▶ [TASK INSTRUCTIONS]: Retype exactly what appears below from the line containing "Should I prioritize" down to the line containing "In which direction", keeping both end lines. Do not include pictures.

Collection entries
───

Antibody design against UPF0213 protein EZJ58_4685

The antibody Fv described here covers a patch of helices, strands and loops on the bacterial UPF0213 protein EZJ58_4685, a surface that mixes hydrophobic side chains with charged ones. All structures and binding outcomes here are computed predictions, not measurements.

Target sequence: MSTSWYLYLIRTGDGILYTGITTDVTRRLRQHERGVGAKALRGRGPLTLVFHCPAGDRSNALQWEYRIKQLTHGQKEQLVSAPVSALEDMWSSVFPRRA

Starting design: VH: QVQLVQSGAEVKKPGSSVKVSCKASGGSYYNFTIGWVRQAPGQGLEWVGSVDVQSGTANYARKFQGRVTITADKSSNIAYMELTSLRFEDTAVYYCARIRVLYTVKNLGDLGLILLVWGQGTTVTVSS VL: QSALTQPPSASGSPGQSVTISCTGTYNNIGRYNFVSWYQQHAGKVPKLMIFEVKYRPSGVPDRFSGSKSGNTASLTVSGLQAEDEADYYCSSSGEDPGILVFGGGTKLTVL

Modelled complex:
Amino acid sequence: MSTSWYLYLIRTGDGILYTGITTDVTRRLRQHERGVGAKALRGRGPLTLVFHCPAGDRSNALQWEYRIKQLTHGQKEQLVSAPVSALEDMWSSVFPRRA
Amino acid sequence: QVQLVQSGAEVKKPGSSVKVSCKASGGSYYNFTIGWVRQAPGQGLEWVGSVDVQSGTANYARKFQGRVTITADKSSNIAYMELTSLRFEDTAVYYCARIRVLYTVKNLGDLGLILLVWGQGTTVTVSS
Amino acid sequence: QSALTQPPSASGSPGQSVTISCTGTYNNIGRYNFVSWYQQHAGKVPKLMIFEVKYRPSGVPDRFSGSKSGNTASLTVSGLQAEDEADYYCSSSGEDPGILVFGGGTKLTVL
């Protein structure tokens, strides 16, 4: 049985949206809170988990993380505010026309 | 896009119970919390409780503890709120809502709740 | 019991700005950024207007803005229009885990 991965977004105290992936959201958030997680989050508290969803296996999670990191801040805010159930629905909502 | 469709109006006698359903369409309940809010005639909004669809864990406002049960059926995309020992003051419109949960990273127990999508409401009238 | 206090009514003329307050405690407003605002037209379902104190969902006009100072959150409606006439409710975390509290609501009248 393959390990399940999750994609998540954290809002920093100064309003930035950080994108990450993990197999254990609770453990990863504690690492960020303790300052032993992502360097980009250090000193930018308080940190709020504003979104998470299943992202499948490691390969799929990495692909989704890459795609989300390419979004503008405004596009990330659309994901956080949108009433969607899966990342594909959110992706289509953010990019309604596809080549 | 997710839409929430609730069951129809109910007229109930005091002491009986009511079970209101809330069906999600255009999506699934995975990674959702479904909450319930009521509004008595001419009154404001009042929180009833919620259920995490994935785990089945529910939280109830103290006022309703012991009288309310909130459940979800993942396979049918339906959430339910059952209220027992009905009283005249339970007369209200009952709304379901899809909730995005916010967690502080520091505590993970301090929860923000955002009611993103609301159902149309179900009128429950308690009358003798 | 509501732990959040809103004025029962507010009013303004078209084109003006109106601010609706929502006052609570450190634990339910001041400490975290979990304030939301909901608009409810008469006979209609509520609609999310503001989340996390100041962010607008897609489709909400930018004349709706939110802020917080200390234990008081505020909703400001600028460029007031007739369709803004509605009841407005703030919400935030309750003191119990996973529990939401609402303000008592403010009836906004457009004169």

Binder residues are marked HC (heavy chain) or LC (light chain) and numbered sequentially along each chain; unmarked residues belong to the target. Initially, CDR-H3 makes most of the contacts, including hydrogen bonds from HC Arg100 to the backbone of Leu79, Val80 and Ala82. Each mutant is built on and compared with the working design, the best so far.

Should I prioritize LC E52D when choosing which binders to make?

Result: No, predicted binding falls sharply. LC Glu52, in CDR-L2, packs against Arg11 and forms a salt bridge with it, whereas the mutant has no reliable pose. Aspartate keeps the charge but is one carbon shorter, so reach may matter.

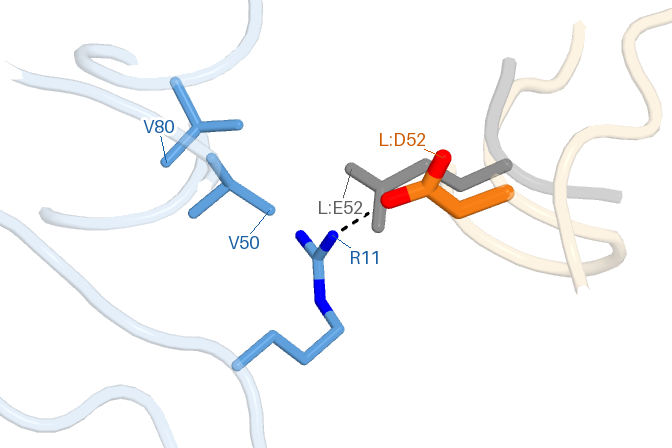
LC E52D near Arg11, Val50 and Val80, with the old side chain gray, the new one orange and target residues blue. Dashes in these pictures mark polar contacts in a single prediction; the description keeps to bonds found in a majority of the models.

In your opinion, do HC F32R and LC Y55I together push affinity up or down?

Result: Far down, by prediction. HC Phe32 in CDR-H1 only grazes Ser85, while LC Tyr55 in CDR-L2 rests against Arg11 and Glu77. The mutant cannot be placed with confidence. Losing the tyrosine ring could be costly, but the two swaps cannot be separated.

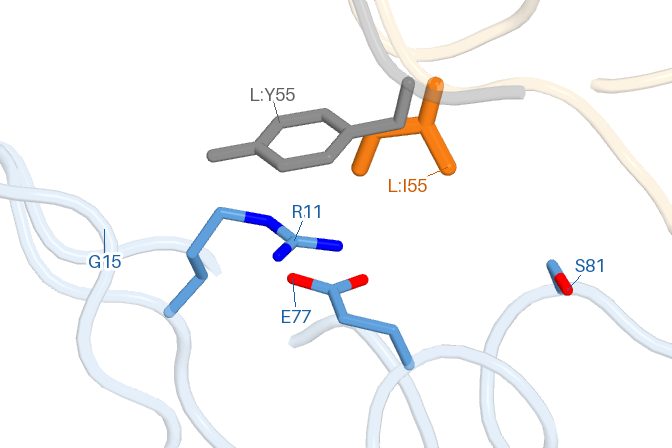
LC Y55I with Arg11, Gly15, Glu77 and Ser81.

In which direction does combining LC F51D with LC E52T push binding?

───

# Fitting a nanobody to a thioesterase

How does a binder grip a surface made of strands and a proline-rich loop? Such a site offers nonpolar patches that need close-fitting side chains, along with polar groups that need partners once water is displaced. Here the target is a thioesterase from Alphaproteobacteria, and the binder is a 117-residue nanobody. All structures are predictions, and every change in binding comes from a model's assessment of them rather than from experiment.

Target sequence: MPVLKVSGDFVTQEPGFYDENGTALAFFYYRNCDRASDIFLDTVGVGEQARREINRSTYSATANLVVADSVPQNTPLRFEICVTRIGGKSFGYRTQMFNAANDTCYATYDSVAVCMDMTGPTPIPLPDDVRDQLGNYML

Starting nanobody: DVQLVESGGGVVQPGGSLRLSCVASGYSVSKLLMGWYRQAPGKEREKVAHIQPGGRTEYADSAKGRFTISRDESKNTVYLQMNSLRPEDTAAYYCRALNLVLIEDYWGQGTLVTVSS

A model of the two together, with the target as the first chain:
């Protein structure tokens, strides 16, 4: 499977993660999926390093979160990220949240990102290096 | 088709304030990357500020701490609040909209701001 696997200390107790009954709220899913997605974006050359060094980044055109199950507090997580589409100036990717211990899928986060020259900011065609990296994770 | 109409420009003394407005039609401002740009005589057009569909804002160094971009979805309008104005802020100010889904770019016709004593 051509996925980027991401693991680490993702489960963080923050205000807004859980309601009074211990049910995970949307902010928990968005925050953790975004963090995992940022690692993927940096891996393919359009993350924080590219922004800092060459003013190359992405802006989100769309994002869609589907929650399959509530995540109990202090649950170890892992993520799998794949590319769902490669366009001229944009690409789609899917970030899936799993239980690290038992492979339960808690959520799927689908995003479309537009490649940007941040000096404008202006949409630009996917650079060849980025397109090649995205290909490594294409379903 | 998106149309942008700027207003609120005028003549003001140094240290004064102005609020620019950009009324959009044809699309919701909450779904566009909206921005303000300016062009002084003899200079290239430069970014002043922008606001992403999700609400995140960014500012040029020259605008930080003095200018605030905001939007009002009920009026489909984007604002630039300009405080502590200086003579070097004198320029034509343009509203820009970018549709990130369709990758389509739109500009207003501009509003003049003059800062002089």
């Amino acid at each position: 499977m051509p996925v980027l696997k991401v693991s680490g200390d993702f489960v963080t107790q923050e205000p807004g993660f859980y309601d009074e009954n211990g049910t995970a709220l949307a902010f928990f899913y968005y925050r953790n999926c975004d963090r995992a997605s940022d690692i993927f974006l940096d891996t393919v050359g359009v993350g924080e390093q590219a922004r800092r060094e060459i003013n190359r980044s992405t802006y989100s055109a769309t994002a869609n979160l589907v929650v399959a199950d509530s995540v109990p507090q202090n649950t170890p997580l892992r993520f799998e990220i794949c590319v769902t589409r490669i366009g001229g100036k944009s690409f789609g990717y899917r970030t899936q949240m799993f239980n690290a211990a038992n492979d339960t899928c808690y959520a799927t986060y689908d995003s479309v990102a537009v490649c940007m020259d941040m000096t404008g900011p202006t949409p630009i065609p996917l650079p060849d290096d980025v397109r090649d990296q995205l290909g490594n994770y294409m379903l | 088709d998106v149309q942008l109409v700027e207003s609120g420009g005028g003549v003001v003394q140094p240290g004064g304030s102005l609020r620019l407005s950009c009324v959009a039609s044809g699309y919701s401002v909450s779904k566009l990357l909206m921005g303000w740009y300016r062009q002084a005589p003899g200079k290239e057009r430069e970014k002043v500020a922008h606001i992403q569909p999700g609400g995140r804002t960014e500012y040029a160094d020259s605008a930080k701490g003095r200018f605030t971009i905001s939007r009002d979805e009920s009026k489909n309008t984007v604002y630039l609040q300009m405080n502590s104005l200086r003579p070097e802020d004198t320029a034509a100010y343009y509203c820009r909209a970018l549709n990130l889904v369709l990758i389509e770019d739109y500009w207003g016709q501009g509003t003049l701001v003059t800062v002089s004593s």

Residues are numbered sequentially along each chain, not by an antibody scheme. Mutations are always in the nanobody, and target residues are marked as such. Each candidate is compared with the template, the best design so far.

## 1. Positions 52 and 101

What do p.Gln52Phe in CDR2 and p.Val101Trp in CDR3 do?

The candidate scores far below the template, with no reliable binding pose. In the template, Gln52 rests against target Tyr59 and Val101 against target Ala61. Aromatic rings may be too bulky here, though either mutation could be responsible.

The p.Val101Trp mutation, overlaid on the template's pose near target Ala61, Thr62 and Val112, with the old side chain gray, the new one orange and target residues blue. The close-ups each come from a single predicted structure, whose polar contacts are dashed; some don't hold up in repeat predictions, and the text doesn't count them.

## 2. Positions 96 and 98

───

▶ [RESPONSE AREA]:
Should I prioritize LC E52D when choosing which binders to make?

Result: No, predicted binding falls sharply. LC Glu52, in CDR-L2, packs against Arg11 and forms a salt bridge with it, whereas the mutant has no reliable pose. Aspartate keeps the charge but is one carbon shorter, so reach may matter.

LC E52D near Arg11, Val50 and Val80, with the old side chain gray, the new one orange and target residues blue. Dashes in these pictures mark polar contacts in a single prediction; the description keeps to bonds found in a majority of the models.

In your opinion, do HC F32R and LC Y55I together push affinity up or down?

Result: Far down, by prediction. HC Phe32 in CDR-H1 only grazes Ser85, while LC Tyr55 in CDR-L2 rests against Arg11 and Glu77. The mutant cannot be placed with confidence. Losing the tyrosine ring could be costly, but the two swaps cannot be separated.

LC Y55I with Arg11, Gly15, Glu77 and Ser81.

In which direction does combining LC F51D with LC E52T push binding?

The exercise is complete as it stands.